One can, without romanticizing the past, find this to be a plausible description of our current trajectory.
I haven't read James' book yet, but I'd like to see a discussion of asshole academia. Certainly everyone reading this knows people whose sense of self regard is so buffoonishly high that they are to a large extent simply not capable of envisioning and acting out of a concept of either the communal good or the good of individual members in the community. What factors in academia might select for such people. What forces might increase such personality traights among those of us in academia?
I can think of a couple:
- The job market. The way you have to sell yourself is both easier if you already are an asshole, and tends to bring out one's inner asshole. Take a typical job question, "how do you envision seeing your research develop of the next five or so years?" Now nobody who is actually a very good philosopher could possibly answer this honestly, because creative people end up working on surprising things.
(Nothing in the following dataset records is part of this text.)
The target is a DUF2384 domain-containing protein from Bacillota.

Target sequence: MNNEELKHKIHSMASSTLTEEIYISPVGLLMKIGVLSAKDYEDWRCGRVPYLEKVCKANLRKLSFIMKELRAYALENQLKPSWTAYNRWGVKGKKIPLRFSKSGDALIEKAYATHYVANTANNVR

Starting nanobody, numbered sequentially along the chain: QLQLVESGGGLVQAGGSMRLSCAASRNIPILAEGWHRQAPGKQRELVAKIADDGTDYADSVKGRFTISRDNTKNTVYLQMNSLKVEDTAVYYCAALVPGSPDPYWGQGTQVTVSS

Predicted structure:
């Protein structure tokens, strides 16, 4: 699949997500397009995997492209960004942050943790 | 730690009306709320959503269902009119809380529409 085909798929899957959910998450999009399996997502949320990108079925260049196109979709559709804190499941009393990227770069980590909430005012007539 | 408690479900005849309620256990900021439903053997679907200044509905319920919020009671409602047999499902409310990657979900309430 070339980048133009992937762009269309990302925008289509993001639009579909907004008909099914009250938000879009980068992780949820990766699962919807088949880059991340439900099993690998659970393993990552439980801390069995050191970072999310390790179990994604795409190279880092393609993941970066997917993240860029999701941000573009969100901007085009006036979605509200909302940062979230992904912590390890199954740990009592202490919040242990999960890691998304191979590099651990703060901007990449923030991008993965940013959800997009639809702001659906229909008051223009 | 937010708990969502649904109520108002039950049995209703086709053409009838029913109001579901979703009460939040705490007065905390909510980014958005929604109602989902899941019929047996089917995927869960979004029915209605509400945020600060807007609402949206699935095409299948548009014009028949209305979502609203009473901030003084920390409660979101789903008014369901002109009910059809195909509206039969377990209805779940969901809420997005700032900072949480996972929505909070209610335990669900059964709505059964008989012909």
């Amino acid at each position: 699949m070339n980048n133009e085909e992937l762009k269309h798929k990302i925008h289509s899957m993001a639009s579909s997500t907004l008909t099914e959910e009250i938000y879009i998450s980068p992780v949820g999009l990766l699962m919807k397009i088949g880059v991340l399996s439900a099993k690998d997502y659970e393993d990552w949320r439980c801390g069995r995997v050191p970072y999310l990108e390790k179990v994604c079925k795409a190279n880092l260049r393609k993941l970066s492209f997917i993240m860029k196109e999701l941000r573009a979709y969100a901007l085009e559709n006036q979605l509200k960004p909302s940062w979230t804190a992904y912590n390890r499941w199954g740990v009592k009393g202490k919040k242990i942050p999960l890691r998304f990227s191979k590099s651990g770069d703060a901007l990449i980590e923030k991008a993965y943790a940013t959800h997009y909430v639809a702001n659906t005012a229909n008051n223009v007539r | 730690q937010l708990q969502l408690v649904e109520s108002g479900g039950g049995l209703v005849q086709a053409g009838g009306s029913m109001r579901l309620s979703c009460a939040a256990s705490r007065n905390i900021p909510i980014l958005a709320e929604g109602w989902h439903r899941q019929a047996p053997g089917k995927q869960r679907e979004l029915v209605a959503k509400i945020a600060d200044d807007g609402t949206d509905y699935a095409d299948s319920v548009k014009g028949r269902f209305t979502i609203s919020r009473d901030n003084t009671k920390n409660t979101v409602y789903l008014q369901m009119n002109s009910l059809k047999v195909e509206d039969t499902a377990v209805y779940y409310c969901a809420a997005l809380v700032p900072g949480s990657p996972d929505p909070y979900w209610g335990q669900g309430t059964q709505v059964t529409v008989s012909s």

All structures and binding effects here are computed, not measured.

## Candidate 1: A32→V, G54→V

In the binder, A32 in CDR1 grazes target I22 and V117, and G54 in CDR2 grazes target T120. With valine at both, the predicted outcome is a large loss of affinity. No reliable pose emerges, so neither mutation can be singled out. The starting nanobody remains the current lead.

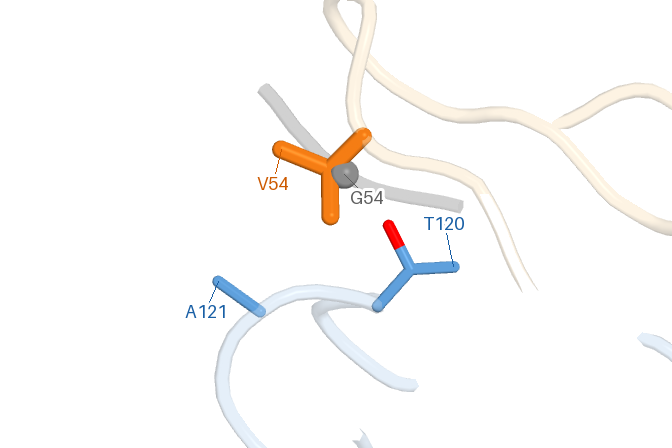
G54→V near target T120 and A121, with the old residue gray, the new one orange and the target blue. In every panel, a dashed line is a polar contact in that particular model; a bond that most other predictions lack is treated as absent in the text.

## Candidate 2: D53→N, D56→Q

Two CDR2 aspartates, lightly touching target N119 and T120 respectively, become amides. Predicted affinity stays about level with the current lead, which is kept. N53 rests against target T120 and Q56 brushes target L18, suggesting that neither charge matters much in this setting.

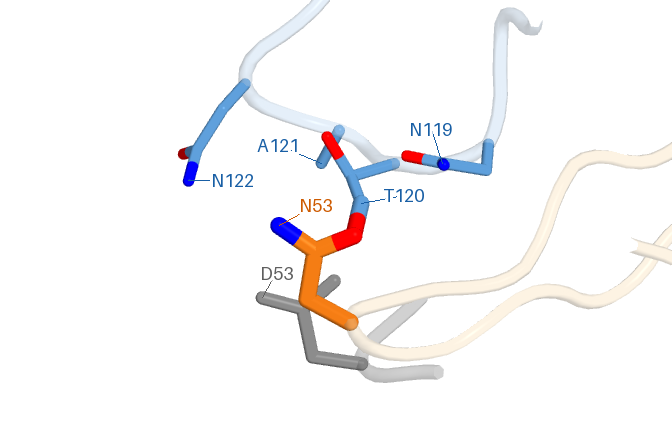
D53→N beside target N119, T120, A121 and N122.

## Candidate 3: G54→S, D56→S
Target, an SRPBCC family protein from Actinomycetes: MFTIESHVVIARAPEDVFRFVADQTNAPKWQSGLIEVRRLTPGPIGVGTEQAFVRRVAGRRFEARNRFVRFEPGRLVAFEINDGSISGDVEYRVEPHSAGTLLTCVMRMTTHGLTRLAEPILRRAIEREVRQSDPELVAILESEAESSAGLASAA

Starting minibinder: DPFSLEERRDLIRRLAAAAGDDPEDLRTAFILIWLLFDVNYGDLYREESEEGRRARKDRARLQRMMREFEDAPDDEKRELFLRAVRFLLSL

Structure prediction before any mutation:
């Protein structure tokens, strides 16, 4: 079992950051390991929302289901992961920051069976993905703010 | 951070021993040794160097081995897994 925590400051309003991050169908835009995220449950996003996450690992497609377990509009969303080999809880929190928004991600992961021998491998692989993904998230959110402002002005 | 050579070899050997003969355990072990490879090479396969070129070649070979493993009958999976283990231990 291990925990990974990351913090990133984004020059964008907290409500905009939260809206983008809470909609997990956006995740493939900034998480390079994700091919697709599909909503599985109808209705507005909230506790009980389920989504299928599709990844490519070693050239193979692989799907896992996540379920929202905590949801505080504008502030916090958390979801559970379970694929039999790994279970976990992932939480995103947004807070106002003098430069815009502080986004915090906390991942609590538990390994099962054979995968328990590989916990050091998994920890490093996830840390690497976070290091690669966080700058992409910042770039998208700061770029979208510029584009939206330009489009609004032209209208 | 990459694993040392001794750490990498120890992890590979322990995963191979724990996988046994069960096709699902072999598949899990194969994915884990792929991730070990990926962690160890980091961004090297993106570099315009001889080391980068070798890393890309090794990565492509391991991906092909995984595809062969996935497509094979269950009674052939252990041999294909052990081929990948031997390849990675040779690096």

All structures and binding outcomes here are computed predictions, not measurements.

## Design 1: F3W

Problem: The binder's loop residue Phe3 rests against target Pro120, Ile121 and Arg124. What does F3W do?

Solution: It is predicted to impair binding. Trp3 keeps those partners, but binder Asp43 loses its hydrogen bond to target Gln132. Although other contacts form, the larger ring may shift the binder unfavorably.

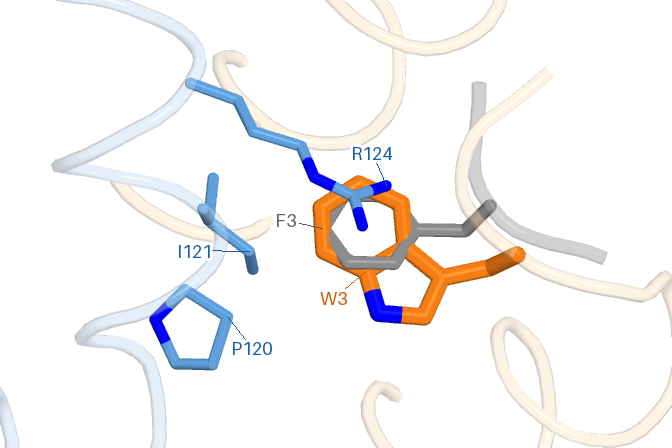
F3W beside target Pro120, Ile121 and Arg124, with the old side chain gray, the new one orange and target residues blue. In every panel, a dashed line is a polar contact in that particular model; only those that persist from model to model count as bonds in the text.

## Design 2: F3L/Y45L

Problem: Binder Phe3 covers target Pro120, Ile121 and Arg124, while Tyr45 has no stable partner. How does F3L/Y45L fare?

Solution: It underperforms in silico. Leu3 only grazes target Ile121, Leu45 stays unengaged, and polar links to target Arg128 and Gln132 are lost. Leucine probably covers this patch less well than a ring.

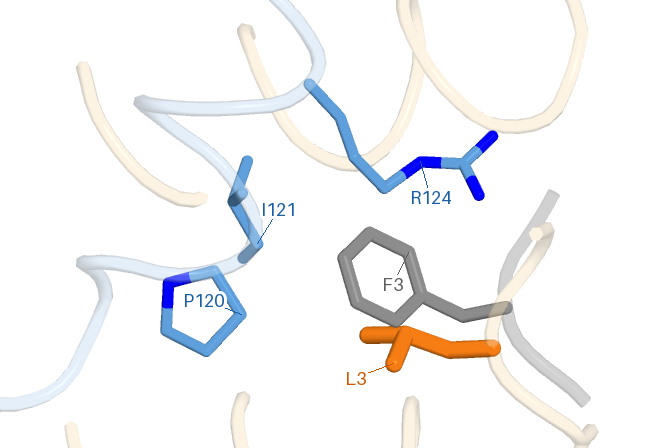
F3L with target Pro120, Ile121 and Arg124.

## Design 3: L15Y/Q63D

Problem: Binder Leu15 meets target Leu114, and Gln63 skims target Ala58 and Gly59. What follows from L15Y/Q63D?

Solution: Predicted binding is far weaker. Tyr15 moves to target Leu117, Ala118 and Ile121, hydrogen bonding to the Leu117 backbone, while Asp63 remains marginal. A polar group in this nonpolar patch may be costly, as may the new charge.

But someone with a buffoonishly high sense of self-regard will have a much less hard time selling themselves while answering such questions.
- The academic star system. I suspect any social organization with a star system and/or romantic cult of genius attracts and creates assholes.
- The way people are in the end evaluated almost entirely on research (and I don't just mean at one's own institution, nobody is famous for doing the kind of humble work that is necessary to keep a department running). If you live in an ecosystem where there is not much respect for doing things like advising undergraduates, this is going to push people to be less concerned for the common good.
- Neo-liberalism generally sinking into academia. Consider the erosion of power of faculty senates and all of the other myriad way (esp. "assessment") academics are increasingly treated like atomized employees instead of members of a guild.
- Lack of a shared ethic of institutional loyalty. While this is surely the result of the star system and neo-liberalism, I think it has causal heft in it's own right, bringing people to focus more on what is good for them and not on what is good for their community.
- The ubiquity of critique helping to give rise to what Graham Harman calls "the sneer from nowhere." For a nice related meditation, see a recent post by Levi Bryant HERE.